#### [Your instructions]
In the copy you make of the entries, no picture should appear, and every word must match.

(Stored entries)
----

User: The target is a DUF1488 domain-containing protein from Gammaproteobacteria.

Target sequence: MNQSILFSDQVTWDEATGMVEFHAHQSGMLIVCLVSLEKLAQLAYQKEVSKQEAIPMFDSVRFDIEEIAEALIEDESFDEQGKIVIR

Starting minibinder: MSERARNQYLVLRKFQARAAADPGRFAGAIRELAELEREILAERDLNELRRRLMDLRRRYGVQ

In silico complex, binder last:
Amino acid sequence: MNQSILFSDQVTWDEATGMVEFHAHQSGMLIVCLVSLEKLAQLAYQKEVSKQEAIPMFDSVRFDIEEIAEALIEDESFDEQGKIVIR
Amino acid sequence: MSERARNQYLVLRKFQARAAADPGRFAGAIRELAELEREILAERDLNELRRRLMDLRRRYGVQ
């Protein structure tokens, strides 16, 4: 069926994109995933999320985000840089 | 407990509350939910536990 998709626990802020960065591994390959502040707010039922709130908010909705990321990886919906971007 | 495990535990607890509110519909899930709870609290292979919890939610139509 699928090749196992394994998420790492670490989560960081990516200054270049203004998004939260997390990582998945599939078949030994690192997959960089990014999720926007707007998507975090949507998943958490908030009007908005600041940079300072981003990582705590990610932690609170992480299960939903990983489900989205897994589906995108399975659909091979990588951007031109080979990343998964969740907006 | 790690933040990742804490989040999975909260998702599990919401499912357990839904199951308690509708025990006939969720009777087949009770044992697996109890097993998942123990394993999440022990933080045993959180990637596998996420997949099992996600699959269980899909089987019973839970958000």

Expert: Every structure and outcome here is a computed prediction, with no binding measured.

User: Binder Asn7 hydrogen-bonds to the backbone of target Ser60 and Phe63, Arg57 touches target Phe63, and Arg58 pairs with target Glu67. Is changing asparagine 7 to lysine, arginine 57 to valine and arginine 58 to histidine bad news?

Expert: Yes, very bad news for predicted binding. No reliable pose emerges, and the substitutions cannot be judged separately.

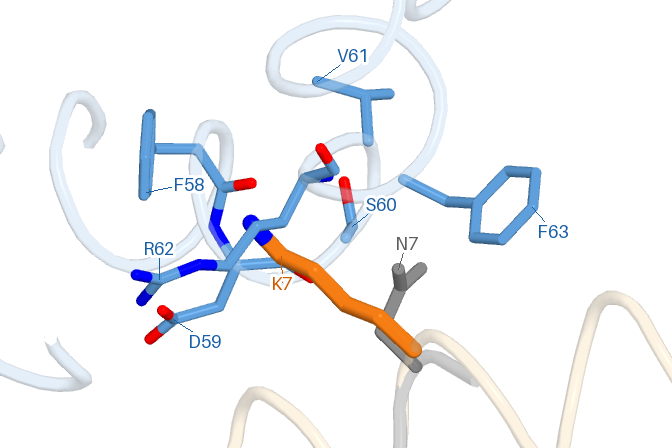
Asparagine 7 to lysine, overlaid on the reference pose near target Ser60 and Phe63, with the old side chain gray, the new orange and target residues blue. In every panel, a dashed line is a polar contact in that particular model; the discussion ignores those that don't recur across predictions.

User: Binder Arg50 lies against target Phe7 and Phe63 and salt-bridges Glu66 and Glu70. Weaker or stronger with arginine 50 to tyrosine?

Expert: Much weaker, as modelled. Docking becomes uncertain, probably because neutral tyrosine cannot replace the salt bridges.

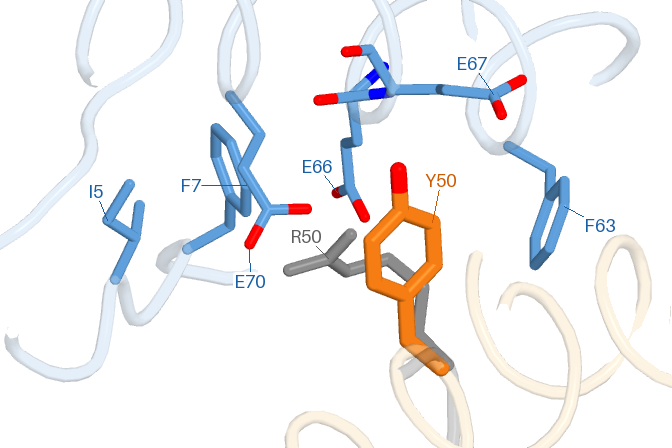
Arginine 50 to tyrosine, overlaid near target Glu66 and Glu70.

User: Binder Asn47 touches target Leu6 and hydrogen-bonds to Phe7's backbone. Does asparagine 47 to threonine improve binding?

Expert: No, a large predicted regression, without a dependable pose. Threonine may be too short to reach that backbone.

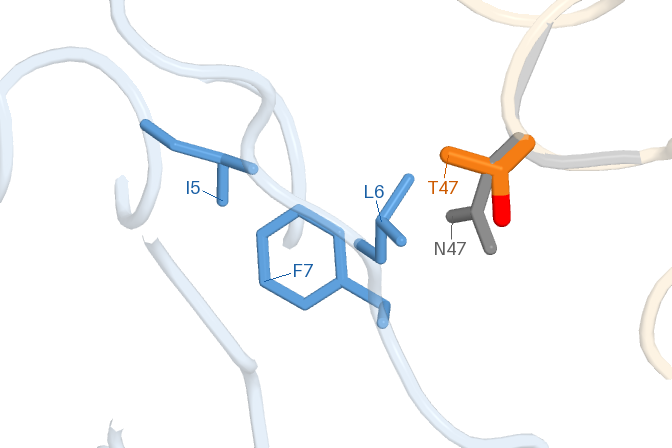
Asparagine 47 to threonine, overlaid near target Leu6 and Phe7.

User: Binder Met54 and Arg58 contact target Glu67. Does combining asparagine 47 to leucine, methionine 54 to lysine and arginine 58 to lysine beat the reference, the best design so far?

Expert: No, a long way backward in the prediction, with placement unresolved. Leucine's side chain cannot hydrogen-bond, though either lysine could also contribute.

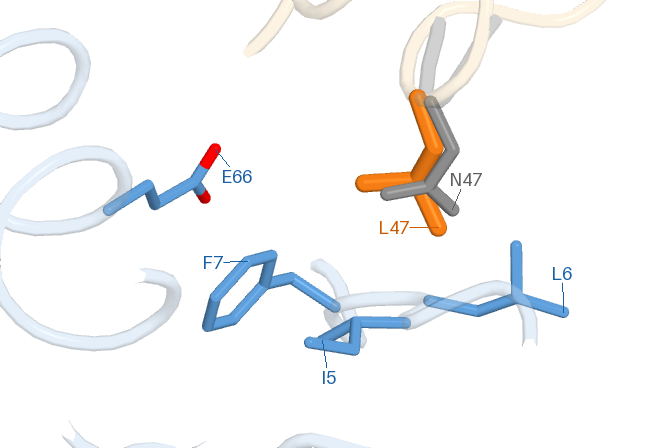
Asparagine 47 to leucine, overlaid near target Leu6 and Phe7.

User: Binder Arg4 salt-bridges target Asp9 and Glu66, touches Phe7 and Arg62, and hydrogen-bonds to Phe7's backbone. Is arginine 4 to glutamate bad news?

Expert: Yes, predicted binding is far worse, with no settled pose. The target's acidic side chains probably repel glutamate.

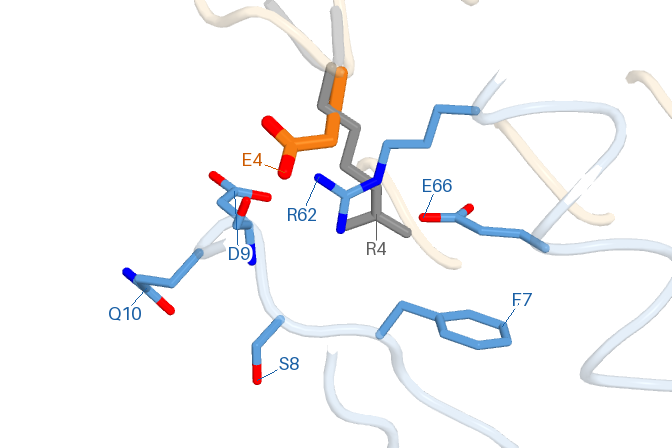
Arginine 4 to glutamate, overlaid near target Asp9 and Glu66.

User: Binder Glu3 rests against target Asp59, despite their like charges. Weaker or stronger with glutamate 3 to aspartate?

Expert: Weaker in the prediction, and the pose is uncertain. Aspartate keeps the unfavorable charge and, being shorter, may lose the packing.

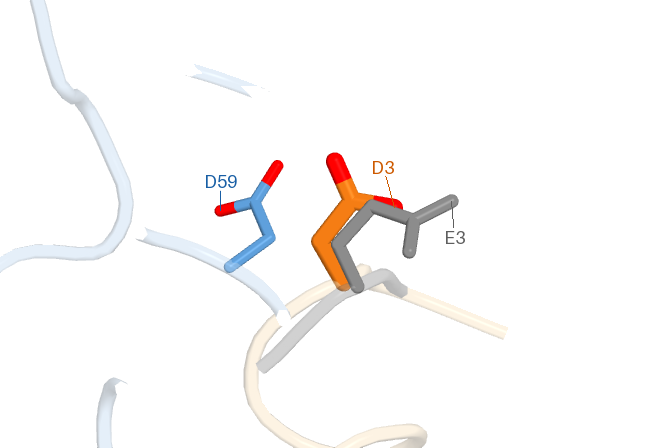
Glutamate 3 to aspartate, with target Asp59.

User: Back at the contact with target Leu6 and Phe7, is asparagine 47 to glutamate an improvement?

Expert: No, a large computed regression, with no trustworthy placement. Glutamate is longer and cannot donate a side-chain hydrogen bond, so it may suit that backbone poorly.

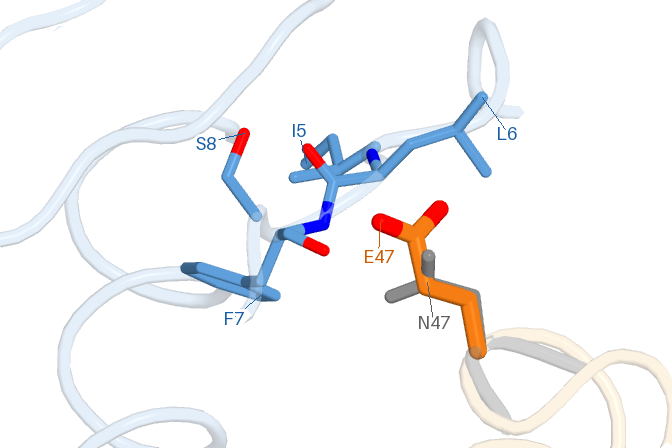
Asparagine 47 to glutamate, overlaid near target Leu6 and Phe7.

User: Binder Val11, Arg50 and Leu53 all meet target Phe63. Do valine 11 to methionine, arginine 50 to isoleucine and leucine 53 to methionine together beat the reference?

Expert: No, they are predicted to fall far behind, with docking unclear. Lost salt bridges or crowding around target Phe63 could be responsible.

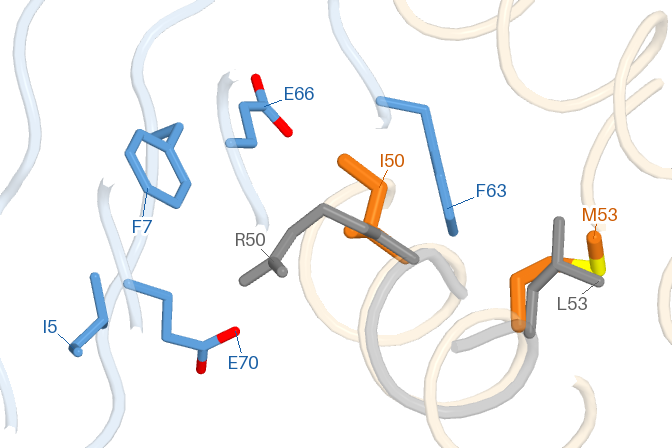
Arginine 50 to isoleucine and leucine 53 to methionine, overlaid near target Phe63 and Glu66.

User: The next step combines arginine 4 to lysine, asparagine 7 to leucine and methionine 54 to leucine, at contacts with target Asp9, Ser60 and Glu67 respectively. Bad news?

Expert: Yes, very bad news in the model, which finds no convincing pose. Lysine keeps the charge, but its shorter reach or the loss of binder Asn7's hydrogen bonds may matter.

----

#### [Completed exercise]
User: The target is a DUF1488 domain-containing protein from Gammaproteobacteria.

Target sequence: MNQSILFSDQVTWDEATGMVEFHAHQSGMLIVCLVSLEKLAQLAYQKEVSKQEAIPMFDSVRFDIEEIAEALIEDESFDEQGKIVIR

Starting minibinder: MSERARNQYLVLRKFQARAAADPGRFAGAIRELAELEREILAERDLNELRRRLMDLRRRYGVQ

In silico complex, binder last:
Amino acid sequence: MNQSILFSDQVTWDEATGMVEFHAHQSGMLIVCLVSLEKLAQLAYQKEVSKQEAIPMFDSVRFDIEEIAEALIEDESFDEQGKIVIR
Amino acid sequence: MSERARNQYLVLRKFQARAAADPGRFAGAIRELAELEREILAERDLNELRRRLMDLRRRYGVQ
């Protein structure tokens, strides 16, 4: 069926994109995933999320985000840089 | 407990509350939910536990 998709626990802020960065591994390959502040707010039922709130908010909705990321990886919906971007 | 495990535990607890509110519909899930709870609290292979919890939610139509 699928090749196992394994998420790492670490989560960081990516200054270049203004998004939260997390990582998945599939078949030994690192997959960089990014999720926007707007998507975090949507998943958490908030009007908005600041940079300072981003990582705590990610932690609170992480299960939903990983489900989205897994589906995108399975659909091979990588951007031109080979990343998964969740907006 | 790690933040990742804490989040999975909260998702599990919401499912357990839904199951308690509708025990006939969720009777087949009770044992697996109890097993998942123990394993999440022990933080045993959180990637596998996420997949099992996600699959269980899909089987019973839970958000």

Expert: Every structure and outcome here is a computed prediction, with no binding measured.

User: Binder Asn7 hydrogen-bonds to the backbone of target Ser60 and Phe63, Arg57 touches target Phe63, and Arg58 pairs with target Glu67. Is changing asparagine 7 to lysine, arginine 57 to valine and arginine 58 to histidine bad news?

Expert: Yes, very bad news for predicted binding. No reliable pose emerges, and the substitutions cannot be judged separately.

Asparagine 7 to lysine, overlaid on the reference pose near target Ser60 and Phe63, with the old side chain gray, the new orange and target residues blue. In every panel, a dashed line is a polar contact in that particular model; the discussion ignores those that don't recur across predictions.

User: Binder Arg50 lies against target Phe7 and Phe63 and salt-bridges Glu66 and Glu70. Weaker or stronger with arginine 50 to tyrosine?

Expert: Much weaker, as modelled. Docking becomes uncertain, probably because neutral tyrosine cannot replace the salt bridges.

Arginine 50 to tyrosine, overlaid near target Glu66 and Glu70.

User: Binder Asn47 touches target Leu6 and hydrogen-bonds to Phe7's backbone. Does asparagine 47 to threonine improve binding?

Expert: No, a large predicted regression, without a dependable pose. Threonine may be too short to reach that backbone.

Asparagine 47 to threonine, overlaid near target Leu6 and Phe7.

User: Binder Met54 and Arg58 contact target Glu67. Does combining asparagine 47 to leucine, methionine 54 to lysine and arginine 58 to lysine beat the reference, the best design so far?

Expert: No, a long way backward in the prediction, with placement unresolved. Leucine's side chain cannot hydrogen-bond, though either lysine could also contribute.

Asparagine 47 to leucine, overlaid near target Leu6 and Phe7.

User: Binder Arg4 salt-bridges target Asp9 and Glu66, touches Phe7 and Arg62, and hydrogen-bonds to Phe7's backbone. Is arginine 4 to glutamate bad news?

Expert: Yes, predicted binding is far worse, with no settled pose. The target's acidic side chains probably repel glutamate.

Arginine 4 to glutamate, overlaid near target Asp9 and Glu66.

User: Binder Glu3 rests against target Asp59, despite their like charges. Weaker or stronger with glutamate 3 to aspartate?

Expert: Weaker in the prediction, and the pose is uncertain. Aspartate keeps the unfavorable charge and, being shorter, may lose the packing.

Glutamate 3 to aspartate, with target Asp59.

User: Back at the contact with target Leu6 and Phe7, is asparagine 47 to glutamate an improvement?

Expert: No, a large computed regression, with no trustworthy placement. Glutamate is longer and cannot donate a side-chain hydrogen bond, so it may suit that backbone poorly.

Asparagine 47 to glutamate, overlaid near target Leu6 and Phe7.

User: Binder Val11, Arg50 and Leu53 all meet target Phe63. Do valine 11 to methionine, arginine 50 to isoleucine and leucine 53 to methionine together beat the reference?

Expert: No, they are predicted to fall far behind, with docking unclear. Lost salt bridges or crowding around target Phe63 could be responsible.

Arginine 50 to isoleucine and leucine 53 to methionine, overlaid near target Phe63 and Glu66.

User: The next step combines arginine 4 to lysine, asparagine 7 to leucine and methionine 54 to leucine, at contacts with target Asp9, Ser60 and Glu67 respectively. Bad news?

Expert: Yes, very bad news in the model, which finds no convincing pose. Lysine keeps the charge, but its shorter reach or the loss of binder Asn7's hydrogen bonds may matter.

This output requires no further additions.